La signification de la frontière dépend de notre localisation au sein du territoire. Pour un alsacien, la frontière est une évidence. En revanche, pour un toulousain, la frontière avec l’Allemagne n’est pas nécessairement une évidence. Ainsi, les autorités françaises ont en 1872 tenu à rappeler aux toulousains que l’Alsace faisait partie de la France, en renommant la rue principale de Toulouse la rue « d’Alsace-Lorraine ».

Les frontières des organisations internationales sont politiques. Les organisations sportives et artistiques en sont un bon exemple : on intègre l’Angleterre ou le pays de Galles au football mais pas l’Irlande du Nord. Ou encore : on accueille la Turquie dans l’eurovision, mais pas immédiatement les pays du Caucase (et on accueille le Maroc et non l’Algérie).

La mondialisation n’amène pas à la disparition de la frontière, mais à repenser la frontière et les règles qui l’encadrent. Ainsi, les frontières n’ont pas disparu en Europe, elles ont été diminuées mais surtout repensées ; conduisant les acteurs européens à se repositionner. Les syndicats défendent les frontières pour éviter un abaissement généralisé des droits sociaux.
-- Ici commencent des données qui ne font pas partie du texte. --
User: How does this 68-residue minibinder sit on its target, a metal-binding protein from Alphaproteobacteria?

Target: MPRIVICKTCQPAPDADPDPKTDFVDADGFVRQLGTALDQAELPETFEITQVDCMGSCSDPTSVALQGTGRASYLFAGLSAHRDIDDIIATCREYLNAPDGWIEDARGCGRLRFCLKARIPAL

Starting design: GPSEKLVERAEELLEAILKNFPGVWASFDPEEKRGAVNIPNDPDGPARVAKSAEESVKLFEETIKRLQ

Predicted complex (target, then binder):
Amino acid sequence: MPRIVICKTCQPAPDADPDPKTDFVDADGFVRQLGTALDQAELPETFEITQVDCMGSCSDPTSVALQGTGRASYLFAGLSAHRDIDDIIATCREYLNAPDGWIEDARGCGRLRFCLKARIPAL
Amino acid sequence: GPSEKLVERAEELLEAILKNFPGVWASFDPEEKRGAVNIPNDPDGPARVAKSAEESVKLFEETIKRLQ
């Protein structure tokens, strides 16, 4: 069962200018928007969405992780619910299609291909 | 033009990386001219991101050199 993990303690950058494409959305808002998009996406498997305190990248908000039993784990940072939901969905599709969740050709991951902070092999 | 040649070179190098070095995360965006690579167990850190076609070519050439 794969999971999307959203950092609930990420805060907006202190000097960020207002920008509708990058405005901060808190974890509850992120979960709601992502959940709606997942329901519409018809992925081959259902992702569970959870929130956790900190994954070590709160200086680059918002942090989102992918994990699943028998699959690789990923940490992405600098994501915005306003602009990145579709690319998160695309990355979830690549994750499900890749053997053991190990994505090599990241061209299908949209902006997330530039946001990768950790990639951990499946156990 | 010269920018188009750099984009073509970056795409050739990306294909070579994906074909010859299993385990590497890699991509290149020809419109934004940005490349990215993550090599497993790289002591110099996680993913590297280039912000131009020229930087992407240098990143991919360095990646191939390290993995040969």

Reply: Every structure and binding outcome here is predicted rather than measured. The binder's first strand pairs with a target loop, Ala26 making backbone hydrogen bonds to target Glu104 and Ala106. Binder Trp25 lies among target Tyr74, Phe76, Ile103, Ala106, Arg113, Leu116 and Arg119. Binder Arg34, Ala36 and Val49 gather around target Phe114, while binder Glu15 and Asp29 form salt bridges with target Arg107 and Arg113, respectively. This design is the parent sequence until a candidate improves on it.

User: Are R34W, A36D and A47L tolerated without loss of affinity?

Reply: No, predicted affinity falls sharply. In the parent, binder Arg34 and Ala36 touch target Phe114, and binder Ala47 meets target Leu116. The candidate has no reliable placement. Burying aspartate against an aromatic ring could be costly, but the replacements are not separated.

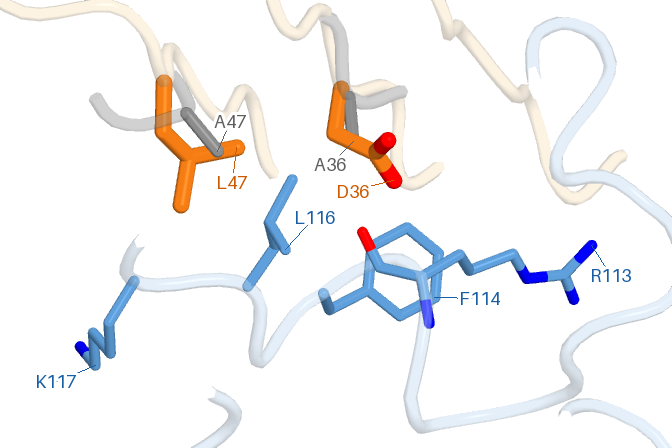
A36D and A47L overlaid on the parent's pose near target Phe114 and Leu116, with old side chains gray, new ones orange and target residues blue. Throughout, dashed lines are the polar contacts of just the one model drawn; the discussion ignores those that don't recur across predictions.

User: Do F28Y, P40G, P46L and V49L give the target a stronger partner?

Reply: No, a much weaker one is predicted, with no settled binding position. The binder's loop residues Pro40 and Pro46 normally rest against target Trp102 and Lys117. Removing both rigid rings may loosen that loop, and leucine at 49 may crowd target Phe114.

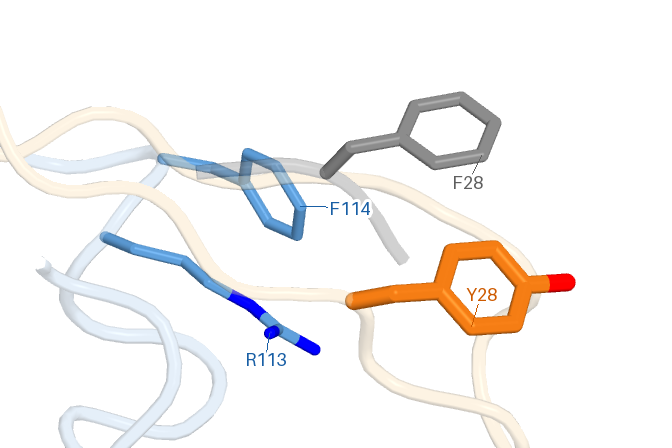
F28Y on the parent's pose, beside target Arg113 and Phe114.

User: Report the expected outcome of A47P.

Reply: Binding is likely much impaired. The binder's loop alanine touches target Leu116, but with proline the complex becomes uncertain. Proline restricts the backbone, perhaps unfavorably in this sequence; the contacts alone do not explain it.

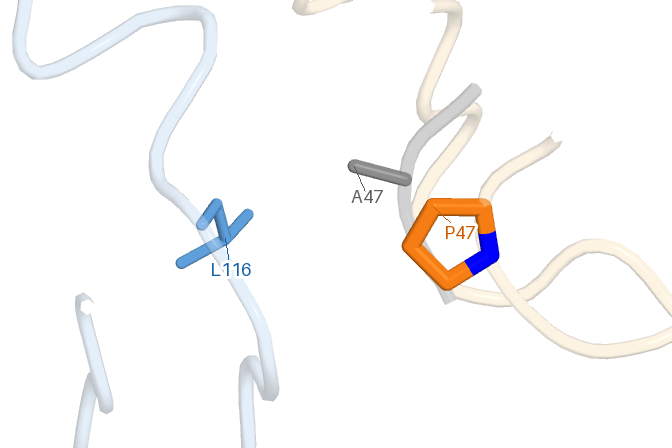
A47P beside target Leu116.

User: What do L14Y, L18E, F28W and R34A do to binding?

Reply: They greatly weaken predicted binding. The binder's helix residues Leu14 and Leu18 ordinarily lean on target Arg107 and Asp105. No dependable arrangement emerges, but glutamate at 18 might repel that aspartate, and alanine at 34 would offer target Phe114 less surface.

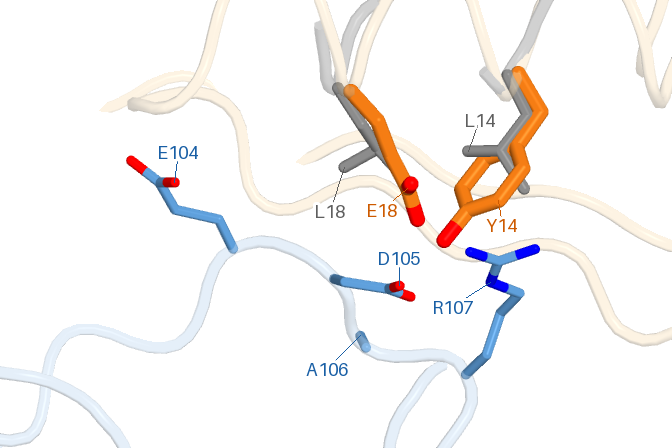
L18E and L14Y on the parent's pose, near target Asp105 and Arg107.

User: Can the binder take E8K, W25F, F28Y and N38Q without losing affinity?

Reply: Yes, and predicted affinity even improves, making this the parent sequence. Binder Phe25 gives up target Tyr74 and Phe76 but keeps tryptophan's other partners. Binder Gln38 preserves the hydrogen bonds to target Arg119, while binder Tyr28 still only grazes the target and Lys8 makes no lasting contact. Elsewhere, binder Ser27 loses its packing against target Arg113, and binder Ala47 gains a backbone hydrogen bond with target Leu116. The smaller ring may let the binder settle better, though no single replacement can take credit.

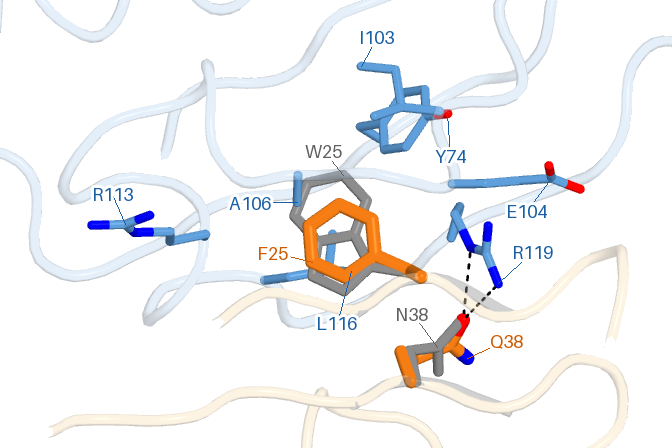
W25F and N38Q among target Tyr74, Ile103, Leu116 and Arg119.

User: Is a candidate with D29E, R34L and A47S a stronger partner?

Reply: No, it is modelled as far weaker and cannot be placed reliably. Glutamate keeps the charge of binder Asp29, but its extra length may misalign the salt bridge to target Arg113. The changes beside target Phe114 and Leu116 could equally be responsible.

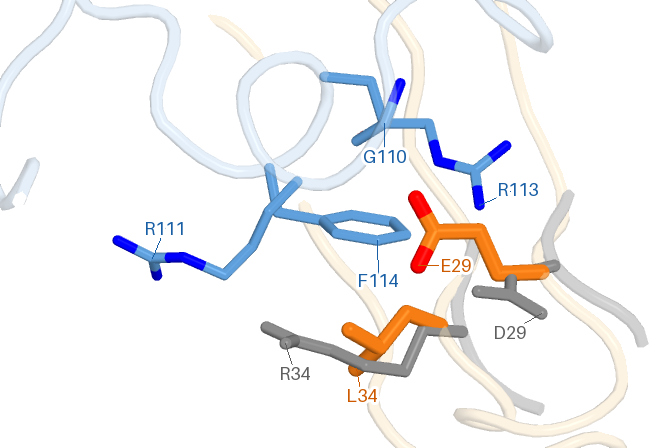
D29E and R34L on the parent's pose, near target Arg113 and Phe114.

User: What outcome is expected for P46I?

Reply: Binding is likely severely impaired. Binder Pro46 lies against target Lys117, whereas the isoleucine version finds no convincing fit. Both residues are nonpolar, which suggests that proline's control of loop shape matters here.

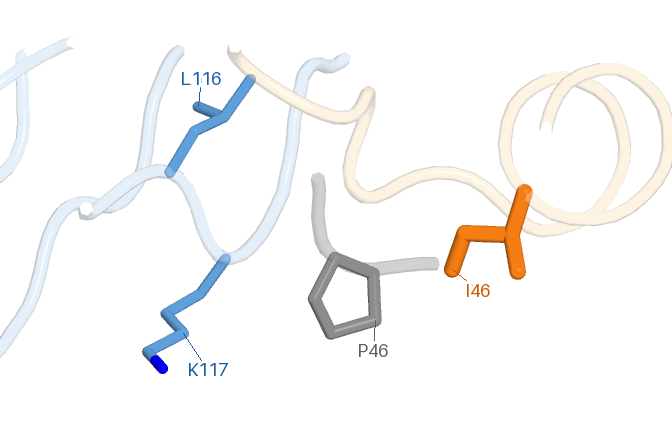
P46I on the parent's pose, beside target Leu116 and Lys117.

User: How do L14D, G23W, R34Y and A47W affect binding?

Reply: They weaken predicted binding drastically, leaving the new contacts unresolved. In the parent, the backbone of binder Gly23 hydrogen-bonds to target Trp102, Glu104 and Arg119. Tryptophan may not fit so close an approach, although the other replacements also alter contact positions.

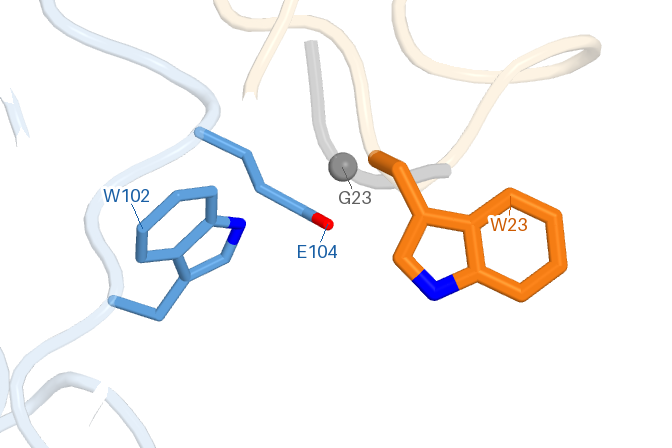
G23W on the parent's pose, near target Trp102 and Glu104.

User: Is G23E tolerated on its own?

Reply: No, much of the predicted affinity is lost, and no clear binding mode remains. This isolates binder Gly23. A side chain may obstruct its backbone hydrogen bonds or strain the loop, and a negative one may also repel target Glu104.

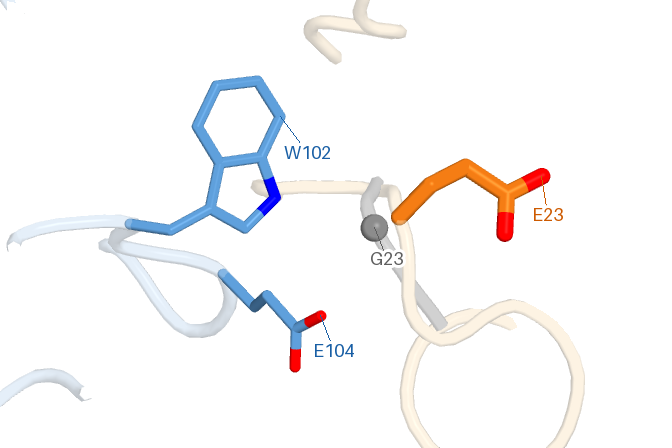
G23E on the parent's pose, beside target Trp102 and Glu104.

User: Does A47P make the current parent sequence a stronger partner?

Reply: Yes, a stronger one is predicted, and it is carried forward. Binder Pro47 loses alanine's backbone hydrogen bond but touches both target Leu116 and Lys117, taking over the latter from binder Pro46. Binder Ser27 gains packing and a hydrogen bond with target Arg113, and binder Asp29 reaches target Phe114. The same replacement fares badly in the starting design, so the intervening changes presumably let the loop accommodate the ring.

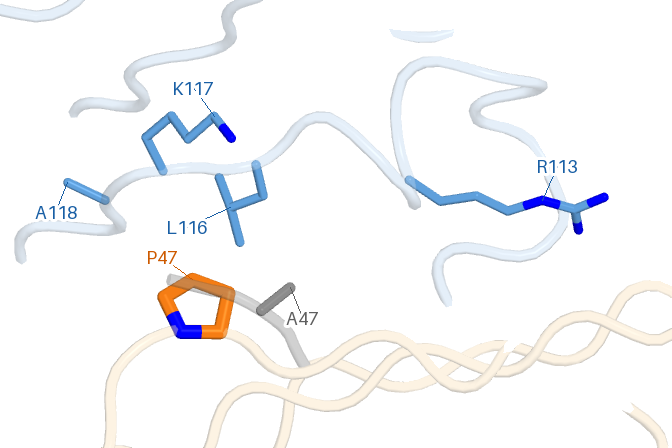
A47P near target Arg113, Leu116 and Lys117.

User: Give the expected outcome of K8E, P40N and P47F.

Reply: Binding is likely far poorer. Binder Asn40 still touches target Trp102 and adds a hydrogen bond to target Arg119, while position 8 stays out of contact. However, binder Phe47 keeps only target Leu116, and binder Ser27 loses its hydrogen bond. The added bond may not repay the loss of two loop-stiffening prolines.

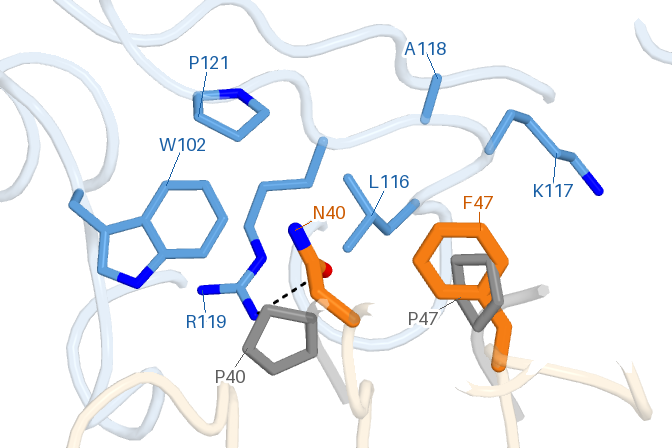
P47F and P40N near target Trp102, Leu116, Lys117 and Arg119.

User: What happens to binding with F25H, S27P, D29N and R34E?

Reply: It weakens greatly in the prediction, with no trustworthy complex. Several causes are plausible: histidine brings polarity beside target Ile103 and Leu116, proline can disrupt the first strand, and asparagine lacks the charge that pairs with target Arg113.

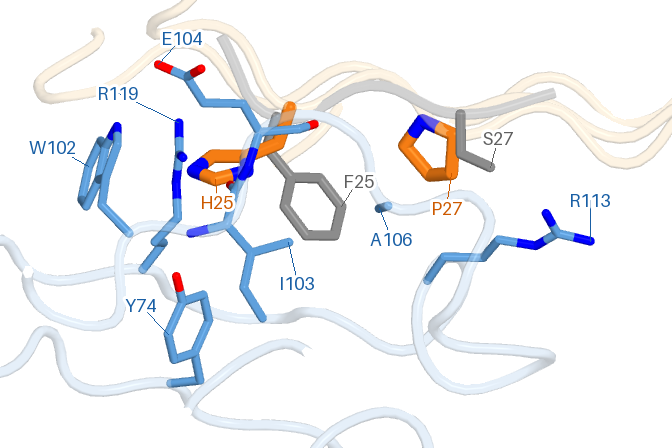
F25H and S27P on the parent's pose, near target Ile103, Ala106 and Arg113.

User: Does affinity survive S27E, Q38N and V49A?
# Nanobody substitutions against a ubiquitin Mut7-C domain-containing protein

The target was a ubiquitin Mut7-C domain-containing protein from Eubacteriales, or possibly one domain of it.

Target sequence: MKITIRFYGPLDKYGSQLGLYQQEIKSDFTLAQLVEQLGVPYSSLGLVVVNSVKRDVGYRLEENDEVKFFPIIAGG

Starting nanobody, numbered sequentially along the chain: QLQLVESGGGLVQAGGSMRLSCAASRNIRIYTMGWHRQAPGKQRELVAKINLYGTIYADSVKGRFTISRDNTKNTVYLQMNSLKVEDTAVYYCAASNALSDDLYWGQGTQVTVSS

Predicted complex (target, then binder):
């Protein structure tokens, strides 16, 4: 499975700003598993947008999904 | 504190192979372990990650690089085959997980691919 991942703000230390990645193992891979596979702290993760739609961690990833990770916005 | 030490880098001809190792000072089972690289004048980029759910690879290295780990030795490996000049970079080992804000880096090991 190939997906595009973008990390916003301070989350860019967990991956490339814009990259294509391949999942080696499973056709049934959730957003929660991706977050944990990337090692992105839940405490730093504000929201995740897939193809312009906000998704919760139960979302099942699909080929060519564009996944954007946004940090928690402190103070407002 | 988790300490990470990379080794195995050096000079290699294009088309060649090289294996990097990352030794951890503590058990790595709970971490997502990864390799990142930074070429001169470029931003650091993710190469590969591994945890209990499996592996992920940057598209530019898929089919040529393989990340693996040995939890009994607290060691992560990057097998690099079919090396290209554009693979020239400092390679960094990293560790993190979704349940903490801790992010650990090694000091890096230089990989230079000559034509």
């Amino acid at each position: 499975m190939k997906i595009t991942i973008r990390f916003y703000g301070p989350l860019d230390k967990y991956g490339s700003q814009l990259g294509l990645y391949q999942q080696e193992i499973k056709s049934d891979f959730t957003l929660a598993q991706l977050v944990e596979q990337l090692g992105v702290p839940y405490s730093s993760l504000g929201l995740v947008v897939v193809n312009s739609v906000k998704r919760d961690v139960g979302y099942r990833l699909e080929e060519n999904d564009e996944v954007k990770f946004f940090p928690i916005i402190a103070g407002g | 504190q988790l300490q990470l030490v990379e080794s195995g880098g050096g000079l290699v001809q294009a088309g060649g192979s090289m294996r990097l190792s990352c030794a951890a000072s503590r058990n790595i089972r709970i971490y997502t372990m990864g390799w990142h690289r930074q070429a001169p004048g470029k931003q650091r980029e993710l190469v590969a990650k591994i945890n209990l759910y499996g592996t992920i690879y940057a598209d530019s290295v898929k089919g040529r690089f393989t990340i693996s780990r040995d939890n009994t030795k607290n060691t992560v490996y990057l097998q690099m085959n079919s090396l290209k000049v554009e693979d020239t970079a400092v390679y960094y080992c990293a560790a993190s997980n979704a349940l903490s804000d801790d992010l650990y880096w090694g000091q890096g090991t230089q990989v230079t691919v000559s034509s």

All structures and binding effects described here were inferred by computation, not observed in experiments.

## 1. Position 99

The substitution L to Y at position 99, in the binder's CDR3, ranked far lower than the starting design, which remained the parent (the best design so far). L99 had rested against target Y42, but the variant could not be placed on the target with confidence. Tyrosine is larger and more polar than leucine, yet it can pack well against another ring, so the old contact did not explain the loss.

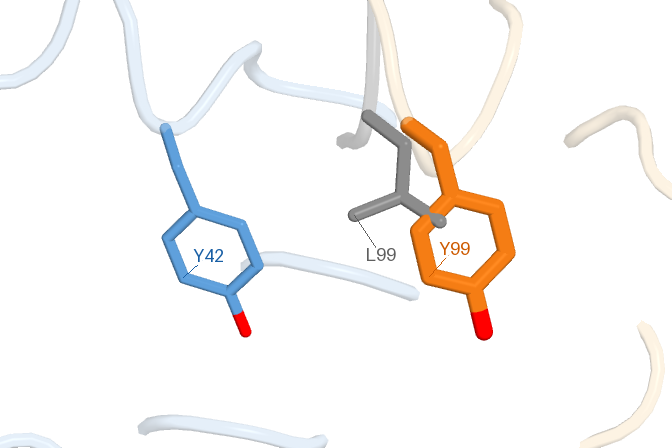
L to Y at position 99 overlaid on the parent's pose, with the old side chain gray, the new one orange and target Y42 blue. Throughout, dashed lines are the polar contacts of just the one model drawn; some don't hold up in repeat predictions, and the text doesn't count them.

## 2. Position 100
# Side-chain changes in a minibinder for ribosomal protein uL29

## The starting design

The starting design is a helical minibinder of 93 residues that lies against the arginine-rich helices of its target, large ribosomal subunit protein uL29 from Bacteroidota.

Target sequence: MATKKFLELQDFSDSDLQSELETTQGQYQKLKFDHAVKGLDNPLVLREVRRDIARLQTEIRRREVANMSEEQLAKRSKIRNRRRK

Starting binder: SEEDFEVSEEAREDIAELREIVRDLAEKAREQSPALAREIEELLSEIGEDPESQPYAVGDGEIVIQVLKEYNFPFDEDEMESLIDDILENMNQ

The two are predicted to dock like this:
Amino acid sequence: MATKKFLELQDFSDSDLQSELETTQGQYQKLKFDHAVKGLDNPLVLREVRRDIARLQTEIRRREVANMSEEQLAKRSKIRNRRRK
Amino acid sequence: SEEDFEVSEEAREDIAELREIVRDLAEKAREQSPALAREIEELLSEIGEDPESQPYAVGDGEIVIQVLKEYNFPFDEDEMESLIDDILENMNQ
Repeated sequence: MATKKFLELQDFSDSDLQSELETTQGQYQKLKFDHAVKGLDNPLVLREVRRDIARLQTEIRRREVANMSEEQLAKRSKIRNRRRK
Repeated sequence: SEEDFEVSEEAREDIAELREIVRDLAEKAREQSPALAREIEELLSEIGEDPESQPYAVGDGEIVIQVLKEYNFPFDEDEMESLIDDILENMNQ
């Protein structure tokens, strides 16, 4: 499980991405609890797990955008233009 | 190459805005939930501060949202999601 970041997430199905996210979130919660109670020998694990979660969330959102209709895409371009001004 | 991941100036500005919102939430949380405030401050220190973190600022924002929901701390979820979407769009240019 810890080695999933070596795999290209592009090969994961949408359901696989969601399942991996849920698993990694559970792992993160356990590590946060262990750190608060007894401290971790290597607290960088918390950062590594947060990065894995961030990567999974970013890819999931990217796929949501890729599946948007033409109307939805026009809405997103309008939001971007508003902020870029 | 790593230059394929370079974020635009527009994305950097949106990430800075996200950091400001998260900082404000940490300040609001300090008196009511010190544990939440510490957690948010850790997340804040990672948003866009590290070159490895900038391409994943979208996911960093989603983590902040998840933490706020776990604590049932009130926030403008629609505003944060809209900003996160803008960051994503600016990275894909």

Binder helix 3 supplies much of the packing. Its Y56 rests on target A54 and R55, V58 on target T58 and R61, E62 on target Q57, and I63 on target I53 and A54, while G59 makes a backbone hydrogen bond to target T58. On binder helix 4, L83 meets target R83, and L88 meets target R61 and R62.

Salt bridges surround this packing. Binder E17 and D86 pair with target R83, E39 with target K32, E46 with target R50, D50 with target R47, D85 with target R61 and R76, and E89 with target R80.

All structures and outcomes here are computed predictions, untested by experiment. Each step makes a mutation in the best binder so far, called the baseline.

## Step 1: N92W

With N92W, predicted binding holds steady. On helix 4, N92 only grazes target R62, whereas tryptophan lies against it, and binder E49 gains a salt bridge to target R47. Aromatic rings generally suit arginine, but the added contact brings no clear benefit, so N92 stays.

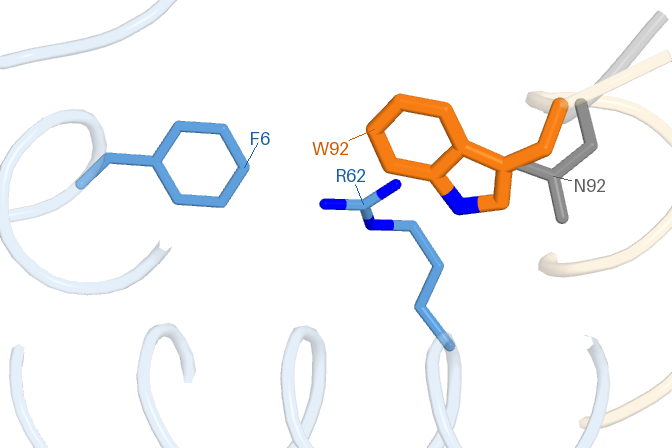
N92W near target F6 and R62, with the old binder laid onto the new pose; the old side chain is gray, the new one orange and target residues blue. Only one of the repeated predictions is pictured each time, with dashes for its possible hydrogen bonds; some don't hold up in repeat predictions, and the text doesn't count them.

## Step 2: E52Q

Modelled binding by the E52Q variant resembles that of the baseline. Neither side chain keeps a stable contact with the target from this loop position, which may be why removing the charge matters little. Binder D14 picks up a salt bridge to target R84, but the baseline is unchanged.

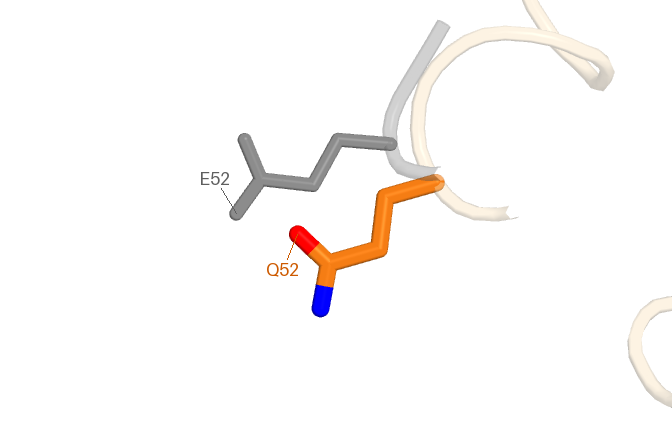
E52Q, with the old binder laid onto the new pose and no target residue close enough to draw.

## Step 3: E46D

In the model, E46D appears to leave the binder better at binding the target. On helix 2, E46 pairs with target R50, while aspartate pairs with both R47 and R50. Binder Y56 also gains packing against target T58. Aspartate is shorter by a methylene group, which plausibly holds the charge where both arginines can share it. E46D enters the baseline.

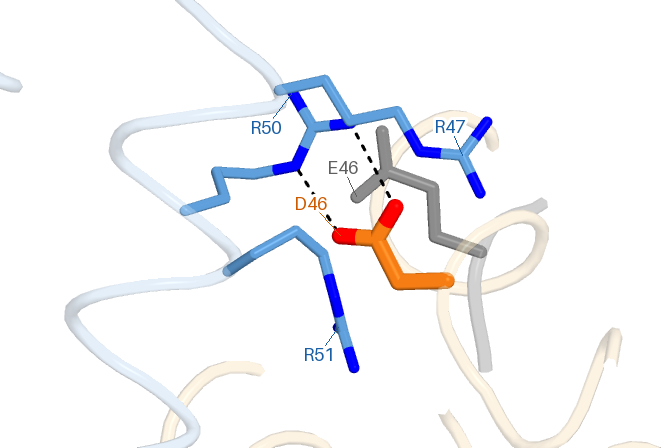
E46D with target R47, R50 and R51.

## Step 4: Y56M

Les Etats tirent le meilleur des deux mondes concernant l’énergie : la France peut garder son énergie nucléaire grâce à la frontière, mais peut utiliser le marché de l’énergie européen pour importer de l’énergie non-nucléaire. Par ailleurs, les entreprises peuvent jouer des différentes législations et programmes d’aides en Europe pour s’y implanter en tirant parti du meilleur de chaque pays. Ainsi, les frontières sont « des ponts et des traits d’union » qui relient les pays et permettent diverses stratégies pour les acteurs qui les entourent.